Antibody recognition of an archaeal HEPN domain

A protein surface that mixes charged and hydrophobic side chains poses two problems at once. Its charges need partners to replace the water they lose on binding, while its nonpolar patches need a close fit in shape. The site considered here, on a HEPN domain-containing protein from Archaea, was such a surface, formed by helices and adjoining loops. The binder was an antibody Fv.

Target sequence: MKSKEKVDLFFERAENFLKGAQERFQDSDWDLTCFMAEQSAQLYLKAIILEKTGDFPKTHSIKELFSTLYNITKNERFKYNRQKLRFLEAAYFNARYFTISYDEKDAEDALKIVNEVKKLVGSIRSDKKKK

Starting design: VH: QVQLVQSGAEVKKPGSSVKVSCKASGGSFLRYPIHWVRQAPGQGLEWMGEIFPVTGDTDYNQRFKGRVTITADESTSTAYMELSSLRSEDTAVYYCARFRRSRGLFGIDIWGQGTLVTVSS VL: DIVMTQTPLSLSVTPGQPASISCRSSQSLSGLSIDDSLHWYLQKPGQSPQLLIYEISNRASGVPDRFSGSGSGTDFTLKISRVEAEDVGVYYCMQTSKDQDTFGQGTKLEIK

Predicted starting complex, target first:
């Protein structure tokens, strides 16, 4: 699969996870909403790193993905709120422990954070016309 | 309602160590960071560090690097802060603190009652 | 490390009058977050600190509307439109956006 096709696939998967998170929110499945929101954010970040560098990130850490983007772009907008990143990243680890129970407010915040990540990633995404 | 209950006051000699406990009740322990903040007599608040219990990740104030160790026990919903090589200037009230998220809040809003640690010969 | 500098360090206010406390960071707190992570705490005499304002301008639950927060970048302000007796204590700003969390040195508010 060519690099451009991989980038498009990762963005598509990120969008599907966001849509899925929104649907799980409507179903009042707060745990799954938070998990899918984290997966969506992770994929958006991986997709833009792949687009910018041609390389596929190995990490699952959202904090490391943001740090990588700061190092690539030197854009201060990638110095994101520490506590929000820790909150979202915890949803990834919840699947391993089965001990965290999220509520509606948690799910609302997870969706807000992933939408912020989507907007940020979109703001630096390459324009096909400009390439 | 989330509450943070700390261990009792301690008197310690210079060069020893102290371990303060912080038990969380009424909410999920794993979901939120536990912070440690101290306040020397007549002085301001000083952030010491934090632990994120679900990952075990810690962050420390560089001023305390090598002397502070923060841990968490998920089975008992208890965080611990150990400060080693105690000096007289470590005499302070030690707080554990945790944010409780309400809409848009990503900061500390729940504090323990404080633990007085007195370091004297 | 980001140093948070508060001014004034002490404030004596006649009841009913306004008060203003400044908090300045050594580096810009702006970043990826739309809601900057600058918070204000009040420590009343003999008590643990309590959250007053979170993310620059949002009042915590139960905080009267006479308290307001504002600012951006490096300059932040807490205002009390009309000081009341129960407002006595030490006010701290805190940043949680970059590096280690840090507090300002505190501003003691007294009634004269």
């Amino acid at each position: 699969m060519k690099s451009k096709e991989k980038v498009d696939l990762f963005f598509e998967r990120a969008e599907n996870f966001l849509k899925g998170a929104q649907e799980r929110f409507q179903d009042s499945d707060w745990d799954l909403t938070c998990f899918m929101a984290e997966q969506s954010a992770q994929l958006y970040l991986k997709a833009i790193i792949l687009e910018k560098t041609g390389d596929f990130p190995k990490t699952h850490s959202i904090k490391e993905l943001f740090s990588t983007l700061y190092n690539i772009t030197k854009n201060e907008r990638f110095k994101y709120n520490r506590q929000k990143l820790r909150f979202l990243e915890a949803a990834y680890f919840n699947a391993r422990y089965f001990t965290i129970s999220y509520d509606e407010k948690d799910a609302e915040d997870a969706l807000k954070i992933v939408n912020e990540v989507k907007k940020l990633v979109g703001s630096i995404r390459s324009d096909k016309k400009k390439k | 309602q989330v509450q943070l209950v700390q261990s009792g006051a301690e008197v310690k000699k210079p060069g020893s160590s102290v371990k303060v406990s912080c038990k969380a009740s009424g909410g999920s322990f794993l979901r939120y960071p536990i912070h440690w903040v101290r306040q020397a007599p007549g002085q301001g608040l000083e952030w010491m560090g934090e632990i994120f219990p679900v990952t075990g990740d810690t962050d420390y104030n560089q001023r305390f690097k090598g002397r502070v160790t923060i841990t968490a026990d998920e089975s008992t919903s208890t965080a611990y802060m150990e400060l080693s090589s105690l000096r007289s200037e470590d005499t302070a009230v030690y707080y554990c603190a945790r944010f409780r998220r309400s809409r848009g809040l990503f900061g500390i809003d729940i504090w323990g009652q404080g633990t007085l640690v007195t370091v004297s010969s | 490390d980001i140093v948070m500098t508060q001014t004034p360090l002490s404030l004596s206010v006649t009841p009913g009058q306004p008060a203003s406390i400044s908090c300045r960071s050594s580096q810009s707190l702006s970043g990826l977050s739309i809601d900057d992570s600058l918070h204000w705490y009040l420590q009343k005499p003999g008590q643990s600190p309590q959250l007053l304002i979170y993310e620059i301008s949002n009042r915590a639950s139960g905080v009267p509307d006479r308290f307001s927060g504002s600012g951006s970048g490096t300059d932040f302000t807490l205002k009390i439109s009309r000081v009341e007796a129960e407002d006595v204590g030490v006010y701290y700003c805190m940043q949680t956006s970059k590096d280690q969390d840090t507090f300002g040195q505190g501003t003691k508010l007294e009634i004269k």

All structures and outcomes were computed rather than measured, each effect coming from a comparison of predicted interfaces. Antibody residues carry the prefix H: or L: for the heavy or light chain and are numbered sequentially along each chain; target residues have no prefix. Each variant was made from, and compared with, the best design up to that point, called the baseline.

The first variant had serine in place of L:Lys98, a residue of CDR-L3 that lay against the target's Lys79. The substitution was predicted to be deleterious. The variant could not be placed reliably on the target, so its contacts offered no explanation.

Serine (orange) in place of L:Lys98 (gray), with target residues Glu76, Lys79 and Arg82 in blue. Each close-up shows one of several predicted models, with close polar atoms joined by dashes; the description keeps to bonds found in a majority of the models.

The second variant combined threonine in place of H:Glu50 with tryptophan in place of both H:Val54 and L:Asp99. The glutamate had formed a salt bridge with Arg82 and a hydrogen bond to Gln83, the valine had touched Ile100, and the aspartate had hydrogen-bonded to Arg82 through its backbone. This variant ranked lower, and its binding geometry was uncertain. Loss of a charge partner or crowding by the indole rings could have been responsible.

## EXERCISE DIRECTIONS
Copy out the data above word for word, starting at its first line and ending with the line that contains "Predicted starting complex, target".

## RESULT OF THE EXERCISE
Antibody recognition of an archaeal HEPN domain

A protein surface that mixes charged and hydrophobic side chains poses two problems at once. Its charges need partners to replace the water they lose on binding, while its nonpolar patches need a close fit in shape. The site considered here, on a HEPN domain-containing protein from Archaea, was such a surface, formed by helices and adjoining loops. The binder was an antibody Fv.

Target sequence: MKSKEKVDLFFERAENFLKGAQERFQDSDWDLTCFMAEQSAQLYLKAIILEKTGDFPKTHSIKELFSTLYNITKNERFKYNRQKLRFLEAAYFNARYFTISYDEKDAEDALKIVNEVKKLVGSIRSDKKKK

Starting design: VH: QVQLVQSGAEVKKPGSSVKVSCKASGGSFLRYPIHWVRQAPGQGLEWMGEIFPVTGDTDYNQRFKGRVTITADESTSTAYMELSSLRSEDTAVYYCARFRRSRGLFGIDIWGQGTLVTVSS VL: DIVMTQTPLSLSVTPGQPASISCRSSQSLSGLSIDDSLHWYLQKPGQSPQLLIYEISNRASGVPDRFSGSGSGTDFTLKISRVEAEDVGVYYCMQTSKDQDTFGQGTKLEIK

Predicted starting complex, target first:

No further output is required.